• _Task goal_: Set down, please, exactly the lines below that run from the line with "Q100 in CDR3" to the line with "Does Y32V make", both lines included.

• _Supplied information_:
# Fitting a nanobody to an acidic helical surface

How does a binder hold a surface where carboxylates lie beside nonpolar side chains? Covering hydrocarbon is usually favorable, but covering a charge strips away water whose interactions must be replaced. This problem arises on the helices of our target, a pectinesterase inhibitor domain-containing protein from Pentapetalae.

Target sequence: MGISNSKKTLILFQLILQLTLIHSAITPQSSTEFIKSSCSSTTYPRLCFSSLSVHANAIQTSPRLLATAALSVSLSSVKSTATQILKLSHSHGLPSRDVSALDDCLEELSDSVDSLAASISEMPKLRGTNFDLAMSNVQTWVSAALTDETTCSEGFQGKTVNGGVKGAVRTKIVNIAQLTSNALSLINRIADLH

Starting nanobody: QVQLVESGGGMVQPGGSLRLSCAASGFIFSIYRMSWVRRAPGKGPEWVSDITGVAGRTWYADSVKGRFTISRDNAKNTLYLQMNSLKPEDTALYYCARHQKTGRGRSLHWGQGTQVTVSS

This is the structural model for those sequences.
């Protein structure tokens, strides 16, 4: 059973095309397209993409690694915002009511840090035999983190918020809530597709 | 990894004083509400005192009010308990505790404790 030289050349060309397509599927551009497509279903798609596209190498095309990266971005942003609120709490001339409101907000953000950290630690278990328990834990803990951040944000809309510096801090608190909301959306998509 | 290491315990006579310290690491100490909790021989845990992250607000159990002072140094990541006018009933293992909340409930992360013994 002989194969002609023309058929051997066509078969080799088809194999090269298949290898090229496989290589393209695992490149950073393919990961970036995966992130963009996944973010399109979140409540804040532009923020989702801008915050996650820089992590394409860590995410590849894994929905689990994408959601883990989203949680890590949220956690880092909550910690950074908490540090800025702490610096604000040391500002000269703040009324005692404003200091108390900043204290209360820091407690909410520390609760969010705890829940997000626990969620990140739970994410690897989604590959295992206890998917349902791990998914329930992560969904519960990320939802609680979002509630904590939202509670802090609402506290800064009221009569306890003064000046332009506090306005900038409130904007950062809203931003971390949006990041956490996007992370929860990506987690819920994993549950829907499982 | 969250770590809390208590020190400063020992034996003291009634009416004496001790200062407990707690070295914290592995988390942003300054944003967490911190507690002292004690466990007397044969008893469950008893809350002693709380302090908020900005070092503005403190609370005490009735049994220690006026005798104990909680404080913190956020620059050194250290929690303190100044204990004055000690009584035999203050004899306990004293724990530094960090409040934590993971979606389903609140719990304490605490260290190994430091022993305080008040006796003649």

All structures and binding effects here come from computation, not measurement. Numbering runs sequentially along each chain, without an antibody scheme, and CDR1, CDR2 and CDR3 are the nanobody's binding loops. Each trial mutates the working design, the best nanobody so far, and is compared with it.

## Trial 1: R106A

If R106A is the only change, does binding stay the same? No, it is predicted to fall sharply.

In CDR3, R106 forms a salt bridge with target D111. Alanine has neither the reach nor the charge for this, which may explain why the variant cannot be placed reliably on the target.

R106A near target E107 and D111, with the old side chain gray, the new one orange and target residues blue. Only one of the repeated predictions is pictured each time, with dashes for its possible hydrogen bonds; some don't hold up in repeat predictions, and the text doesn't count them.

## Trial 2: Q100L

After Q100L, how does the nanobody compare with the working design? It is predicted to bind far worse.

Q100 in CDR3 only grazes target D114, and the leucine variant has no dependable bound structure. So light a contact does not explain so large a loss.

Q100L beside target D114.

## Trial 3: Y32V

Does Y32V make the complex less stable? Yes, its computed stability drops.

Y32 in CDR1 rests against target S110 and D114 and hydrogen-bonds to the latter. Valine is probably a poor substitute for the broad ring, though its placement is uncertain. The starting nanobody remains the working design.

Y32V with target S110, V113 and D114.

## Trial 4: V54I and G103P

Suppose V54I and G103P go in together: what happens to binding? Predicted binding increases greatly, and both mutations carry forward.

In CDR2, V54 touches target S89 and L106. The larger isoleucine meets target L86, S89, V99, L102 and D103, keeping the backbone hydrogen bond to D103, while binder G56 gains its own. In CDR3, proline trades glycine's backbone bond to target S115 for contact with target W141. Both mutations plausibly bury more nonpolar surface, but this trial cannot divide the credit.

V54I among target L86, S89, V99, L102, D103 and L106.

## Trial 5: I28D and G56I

• _Result of this exercise_:
Q100 in CDR3 only grazes target D114, and the leucine variant has no dependable bound structure. So light a contact does not explain so large a loss.

Q100L beside target D114.

## Trial 3: Y32V

Does Y32V make the complex less stable? Yes, its computed stability drops.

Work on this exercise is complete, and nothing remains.